Goal of the exercise> All entries are to be transcribed exactly. Pictures are not part of the copy.

━━ Source information ━━

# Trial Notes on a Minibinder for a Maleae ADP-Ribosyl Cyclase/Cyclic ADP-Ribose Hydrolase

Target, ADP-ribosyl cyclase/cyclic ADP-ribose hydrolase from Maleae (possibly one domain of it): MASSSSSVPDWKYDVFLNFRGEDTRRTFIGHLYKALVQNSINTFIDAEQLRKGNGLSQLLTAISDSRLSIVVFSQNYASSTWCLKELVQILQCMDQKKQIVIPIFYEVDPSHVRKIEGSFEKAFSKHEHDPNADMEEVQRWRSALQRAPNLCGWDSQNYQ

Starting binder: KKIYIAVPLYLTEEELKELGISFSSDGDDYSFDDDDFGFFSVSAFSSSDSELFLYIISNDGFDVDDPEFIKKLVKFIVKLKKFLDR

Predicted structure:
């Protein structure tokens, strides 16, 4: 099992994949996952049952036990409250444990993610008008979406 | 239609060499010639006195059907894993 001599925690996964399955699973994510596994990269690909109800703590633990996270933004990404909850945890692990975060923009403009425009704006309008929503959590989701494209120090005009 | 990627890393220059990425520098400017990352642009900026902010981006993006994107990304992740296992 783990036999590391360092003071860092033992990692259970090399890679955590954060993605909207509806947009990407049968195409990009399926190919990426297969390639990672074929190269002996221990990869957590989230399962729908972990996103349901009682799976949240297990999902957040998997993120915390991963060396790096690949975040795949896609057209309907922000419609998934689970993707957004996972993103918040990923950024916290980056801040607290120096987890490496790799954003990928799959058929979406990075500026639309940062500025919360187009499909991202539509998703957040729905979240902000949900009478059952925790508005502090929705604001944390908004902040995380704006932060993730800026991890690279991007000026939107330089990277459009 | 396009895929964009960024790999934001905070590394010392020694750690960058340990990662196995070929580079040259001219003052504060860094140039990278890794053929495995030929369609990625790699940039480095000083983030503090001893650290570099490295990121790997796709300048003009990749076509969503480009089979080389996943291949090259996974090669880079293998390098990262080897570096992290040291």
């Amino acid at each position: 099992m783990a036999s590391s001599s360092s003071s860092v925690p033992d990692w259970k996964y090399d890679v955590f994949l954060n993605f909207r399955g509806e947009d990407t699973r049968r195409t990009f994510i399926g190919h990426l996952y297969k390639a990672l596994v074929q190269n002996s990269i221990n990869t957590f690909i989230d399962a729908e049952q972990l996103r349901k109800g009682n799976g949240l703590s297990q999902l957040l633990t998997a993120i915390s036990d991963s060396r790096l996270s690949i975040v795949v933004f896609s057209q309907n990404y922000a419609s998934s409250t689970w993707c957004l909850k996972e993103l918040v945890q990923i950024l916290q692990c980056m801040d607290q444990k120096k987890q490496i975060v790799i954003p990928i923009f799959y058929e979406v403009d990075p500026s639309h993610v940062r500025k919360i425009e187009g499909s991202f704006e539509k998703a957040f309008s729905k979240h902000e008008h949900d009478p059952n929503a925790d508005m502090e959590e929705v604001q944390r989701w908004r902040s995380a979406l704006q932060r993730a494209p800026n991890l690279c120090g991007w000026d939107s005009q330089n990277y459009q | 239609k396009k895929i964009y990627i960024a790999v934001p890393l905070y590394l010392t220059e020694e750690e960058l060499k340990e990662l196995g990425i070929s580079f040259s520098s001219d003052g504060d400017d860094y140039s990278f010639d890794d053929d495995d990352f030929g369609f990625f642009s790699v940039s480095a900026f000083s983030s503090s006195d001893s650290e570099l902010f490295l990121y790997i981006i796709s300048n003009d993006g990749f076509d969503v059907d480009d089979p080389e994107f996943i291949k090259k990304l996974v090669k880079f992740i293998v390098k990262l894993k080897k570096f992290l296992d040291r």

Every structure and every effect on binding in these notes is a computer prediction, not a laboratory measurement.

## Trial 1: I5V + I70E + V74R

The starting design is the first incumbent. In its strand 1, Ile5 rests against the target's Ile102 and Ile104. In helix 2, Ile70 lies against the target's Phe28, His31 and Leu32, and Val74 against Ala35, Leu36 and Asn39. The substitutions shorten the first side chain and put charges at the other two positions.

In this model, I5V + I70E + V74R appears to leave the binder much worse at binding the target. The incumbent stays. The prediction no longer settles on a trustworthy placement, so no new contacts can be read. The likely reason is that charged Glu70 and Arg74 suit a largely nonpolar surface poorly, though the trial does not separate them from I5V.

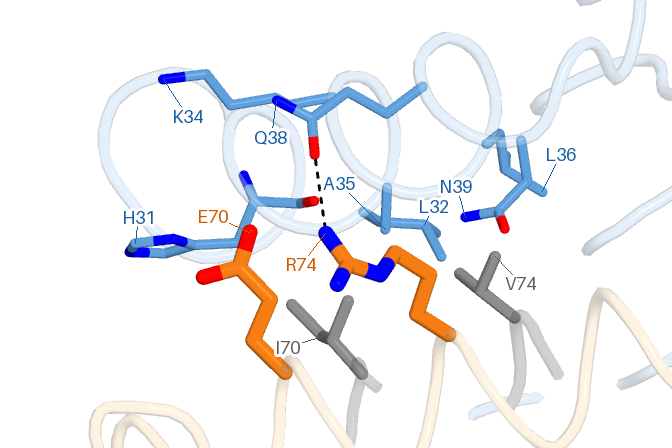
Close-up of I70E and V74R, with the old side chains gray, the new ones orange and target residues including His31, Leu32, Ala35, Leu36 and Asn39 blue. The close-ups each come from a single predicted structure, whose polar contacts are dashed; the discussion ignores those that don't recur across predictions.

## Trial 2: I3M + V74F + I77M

━━━

Response>
# Trial Notes on a Minibinder for a Maleae ADP-Ribosyl Cyclase/Cyclic ADP-Ribose Hydrolase

Target, ADP-ribosyl cyclase/cyclic ADP-ribose hydrolase from Maleae (possibly one domain of it): MASSSSSVPDWKYDVFLNFRGEDTRRTFIGHLYKALVQNSINTFIDAEQLRKGNGLSQLLTAISDSRLSIVVFSQNYASSTWCLKELVQILQCMDQKKQIVIPIFYEVDPSHVRKIEGSFEKAFSKHEHDPNADMEEVQRWRSALQRAPNLCGWDSQNYQ

Starting binder: KKIYIAVPLYLTEEELKELGISFSSDGDDYSFDDDDFGFFSVSAFSSSDSELFLYIISNDGFDVDDPEFIKKLVKFIVKLKKFLDR

Predicted structure:
């Protein structure tokens, strides 16, 4: 099992994949996952049952036990409250444990993610008008979406 | 239609060499010639006195059907894993 001599925690996964399955699973994510596994990269690909109800703590633990996270933004990404909850945890692990975060923009403009425009704006309008929503959590989701494209120090005009 | 990627890393220059990425520098400017990352642009900026902010981006993006994107990304992740296992 783990036999590391360092003071860092033992990692259970090399890679955590954060993605909207509806947009990407049968195409990009399926190919990426297969390639990672074929190269002996221990990869957590989230399962729908972990996103349901009682799976949240297990999902957040998997993120915390991963060396790096690949975040795949896609057209309907922000419609998934689970993707957004996972993103918040990923950024916290980056801040607290120096987890490496790799954003990928799959058929979406990075500026639309940062500025919360187009499909991202539509998703957040729905979240902000949900009478059952925790508005502090929705604001944390908004902040995380704006932060993730800026991890690279991007000026939107330089990277459009 | 396009895929964009960024790999934001905070590394010392020694750690960058340990990662196995070929580079040259001219003052504060860094140039990278890794053929495995030929369609990625790699940039480095000083983030503090001893650290570099490295990121790997796709300048003009990749076509969503480009089979080389996943291949090259996974090669880079293998390098990262080897570096992290040291």
């Amino acid at each position: 099992m783990a036999s590391s001599s360092s003071s860092v925690p033992d990692w259970k996964y090399d890679v955590f994949l954060n993605f909207r399955g509806e947009d990407t699973r049968r195409t990009f994510i399926g190919h990426l996952y297969k390639a990672l596994v074929q190269n002996s990269i221990n990869t957590f690909i989230d399962a729908e049952q972990l996103r349901k109800g009682n799976g949240l703590s297990q999902l957040l633990t998997a993120i915390s036990d991963s060396r790096l996270s690949i975040v795949v933004f896609s057209q309907n990404y922000a419609s998934s409250t689970w993707c957004l909850k996972e993103l918040v945890q990923i950024l916290q692990c980056m801040d607290q444990k120096k987890q490496i975060v790799i954003p990928i923009f799959y058929e979406v403009d990075p500026s639309h993610v940062r500025k919360i425009e187009g499909s991202f704006e539509k998703a957040f309008s729905k979240h902000e008008h949900d009478p059952n929503a925790d508005m502090e959590e929705v604001q944390r989701w908004r902040s995380a979406l704006q932060r993730a494209p800026n991890l690279c120090g991007w000026d939107s005009q330089n990277y459009q | 239609k396009k895929i964009y990627i960024a790999v934001p890393l905070y590394l010392t220059e020694e750690e960058l060499k340990e990662l196995g990425i070929s580079f040259s520098s001219d003052g504060d400017d860094y140039s990278f010639d890794d053929d495995d990352f030929g369609f990625f642009s790699v940039s480095a900026f000083s983030s503090s006195d001893s650290e570099l902010f490295l990121y790997i981006i796709s300048n003009d993006g990749f076509d969503v059907d480009d089979p080389e994107f996943i291949k090259k990304l996974v090669k880079f992740i293998v390098k990262l894993k080897k570096f992290l296992d040291r």

Every structure and every effect on binding in these notes is a computer prediction, not a laboratory measurement.

## Trial 1: I5V + I70E + V74R

The starting design is the first incumbent. In its strand 1, Ile5 rests against the target's Ile102 and Ile104. In helix 2, Ile70 lies against the target's Phe28, His31 and Leu32, and Val74 against Ala35, Leu36 and Asn39. The substitutions shorten the first side chain and put charges at the other two positions.

In this model, I5V + I70E + V74R appears to leave the binder much worse at binding the target. The incumbent stays. The prediction no longer settles on a trustworthy placement, so no new contacts can be read. The likely reason is that charged Glu70 and Arg74 suit a largely nonpolar surface poorly, though the trial does not separate them from I5V.

Close-up of I70E and V74R, with the old side chains gray, the new ones orange and target residues including His31, Leu32, Ala35, Leu36 and Asn39 blue. The close-ups each come from a single predicted structure, whose polar contacts are dashed; the discussion ignores those that don't recur across predictions.

## Trial 2: I3M + V74F + I77M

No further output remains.